[Opening Data to examine section]

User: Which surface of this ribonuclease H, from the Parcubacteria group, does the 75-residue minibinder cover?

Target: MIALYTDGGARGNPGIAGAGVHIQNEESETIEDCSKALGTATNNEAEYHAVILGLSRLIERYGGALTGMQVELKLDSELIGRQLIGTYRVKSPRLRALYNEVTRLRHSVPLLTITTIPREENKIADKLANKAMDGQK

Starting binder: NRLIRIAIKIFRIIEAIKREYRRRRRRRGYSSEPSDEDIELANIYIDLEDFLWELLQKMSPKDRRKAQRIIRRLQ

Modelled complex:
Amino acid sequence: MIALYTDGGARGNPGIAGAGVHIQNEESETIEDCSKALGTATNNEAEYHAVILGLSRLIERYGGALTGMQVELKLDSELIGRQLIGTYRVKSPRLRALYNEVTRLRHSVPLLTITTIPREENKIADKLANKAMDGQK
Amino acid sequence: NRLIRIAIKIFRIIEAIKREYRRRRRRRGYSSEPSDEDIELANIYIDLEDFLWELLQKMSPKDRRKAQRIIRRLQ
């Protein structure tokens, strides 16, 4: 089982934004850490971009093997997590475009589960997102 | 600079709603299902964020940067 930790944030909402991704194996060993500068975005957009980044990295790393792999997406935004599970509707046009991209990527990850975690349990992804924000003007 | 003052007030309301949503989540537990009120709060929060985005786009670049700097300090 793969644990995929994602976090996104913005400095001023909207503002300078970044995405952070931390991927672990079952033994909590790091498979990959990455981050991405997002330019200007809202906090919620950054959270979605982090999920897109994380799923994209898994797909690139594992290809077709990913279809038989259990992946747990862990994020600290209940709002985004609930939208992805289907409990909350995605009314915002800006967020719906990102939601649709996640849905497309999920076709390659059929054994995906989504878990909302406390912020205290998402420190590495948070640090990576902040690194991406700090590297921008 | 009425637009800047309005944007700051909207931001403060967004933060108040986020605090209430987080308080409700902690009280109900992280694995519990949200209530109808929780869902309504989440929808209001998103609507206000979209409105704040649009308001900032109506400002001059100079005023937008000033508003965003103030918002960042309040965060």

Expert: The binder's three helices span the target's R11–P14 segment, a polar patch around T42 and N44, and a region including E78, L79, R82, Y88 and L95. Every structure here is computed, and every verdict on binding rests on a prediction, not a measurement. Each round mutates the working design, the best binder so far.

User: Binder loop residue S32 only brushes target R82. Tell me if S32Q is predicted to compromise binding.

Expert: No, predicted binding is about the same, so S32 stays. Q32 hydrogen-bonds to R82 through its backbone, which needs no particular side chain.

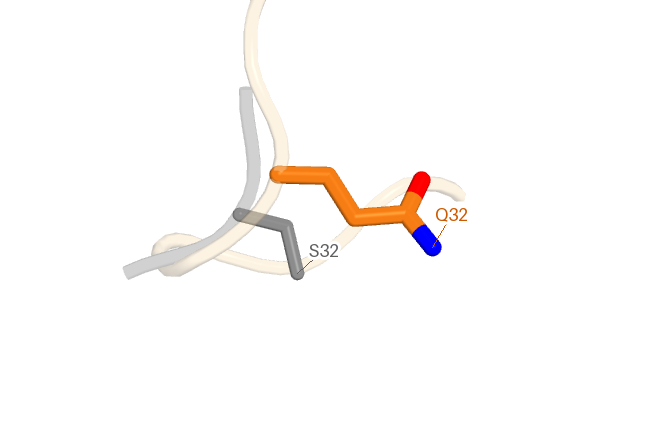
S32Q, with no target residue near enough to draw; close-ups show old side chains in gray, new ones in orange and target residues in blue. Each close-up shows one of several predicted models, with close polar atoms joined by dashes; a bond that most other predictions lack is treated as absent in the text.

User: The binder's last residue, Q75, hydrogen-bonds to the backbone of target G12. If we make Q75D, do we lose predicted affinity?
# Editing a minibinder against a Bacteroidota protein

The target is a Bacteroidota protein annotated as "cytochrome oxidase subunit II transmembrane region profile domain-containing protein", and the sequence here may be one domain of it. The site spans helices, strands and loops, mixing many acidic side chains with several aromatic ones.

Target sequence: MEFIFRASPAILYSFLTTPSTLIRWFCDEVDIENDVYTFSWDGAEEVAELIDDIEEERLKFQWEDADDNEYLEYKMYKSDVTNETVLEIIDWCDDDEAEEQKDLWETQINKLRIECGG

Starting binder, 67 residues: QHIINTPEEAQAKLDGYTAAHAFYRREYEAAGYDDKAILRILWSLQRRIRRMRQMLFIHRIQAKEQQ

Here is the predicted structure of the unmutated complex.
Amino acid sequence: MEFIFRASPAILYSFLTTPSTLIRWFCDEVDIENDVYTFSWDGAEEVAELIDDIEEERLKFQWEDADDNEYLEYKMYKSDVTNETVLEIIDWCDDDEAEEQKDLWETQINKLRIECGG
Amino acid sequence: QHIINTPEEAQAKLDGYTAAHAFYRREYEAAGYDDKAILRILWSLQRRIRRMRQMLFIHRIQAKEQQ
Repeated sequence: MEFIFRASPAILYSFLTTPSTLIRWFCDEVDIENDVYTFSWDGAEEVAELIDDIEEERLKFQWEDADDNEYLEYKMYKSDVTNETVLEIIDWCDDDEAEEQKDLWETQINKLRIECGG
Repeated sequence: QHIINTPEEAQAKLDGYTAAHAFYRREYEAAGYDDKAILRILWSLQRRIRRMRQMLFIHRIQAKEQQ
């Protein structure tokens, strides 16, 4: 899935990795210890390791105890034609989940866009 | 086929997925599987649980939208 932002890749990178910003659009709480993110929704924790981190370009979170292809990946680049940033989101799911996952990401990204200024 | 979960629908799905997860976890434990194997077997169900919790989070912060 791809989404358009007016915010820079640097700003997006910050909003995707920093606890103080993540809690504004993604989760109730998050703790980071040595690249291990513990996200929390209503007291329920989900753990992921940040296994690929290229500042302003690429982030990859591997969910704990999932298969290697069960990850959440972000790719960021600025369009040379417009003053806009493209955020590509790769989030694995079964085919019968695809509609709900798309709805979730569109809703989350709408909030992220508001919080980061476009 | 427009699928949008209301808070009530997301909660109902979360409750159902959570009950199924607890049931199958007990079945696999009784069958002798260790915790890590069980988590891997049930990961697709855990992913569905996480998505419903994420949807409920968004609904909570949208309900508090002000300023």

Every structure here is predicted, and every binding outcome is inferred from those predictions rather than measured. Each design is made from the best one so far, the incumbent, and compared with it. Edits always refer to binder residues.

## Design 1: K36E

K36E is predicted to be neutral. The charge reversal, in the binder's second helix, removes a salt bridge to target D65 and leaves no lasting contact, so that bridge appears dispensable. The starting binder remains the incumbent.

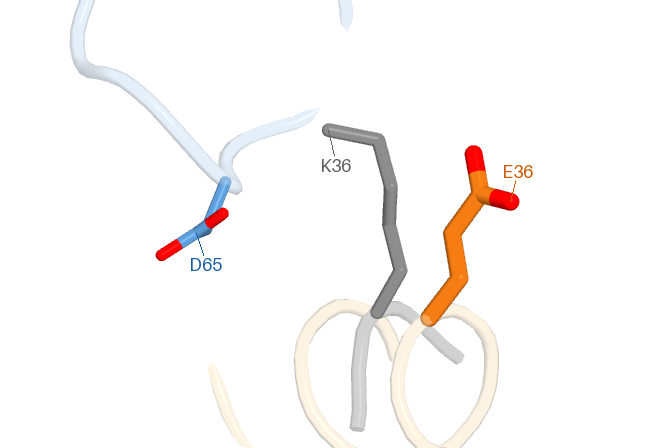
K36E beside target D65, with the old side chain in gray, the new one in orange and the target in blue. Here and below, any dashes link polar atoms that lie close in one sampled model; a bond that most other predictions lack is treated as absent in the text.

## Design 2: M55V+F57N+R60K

[Closing Data to examine section]

■ **Goal of the exercise**: What is needed is an exact copy of the lines above, from the one containing "## Design 1: K36E" through the one containing "K36E is predicted", with nothing added.

■ **Written solution**:
## Design 1: K36E

K36E is predicted to be neutral. The charge reversal, in the binder's second helix, removes a salt bridge to target D65 and leaves no lasting contact, so that bridge appears dispensable. The starting binder remains the incumbent.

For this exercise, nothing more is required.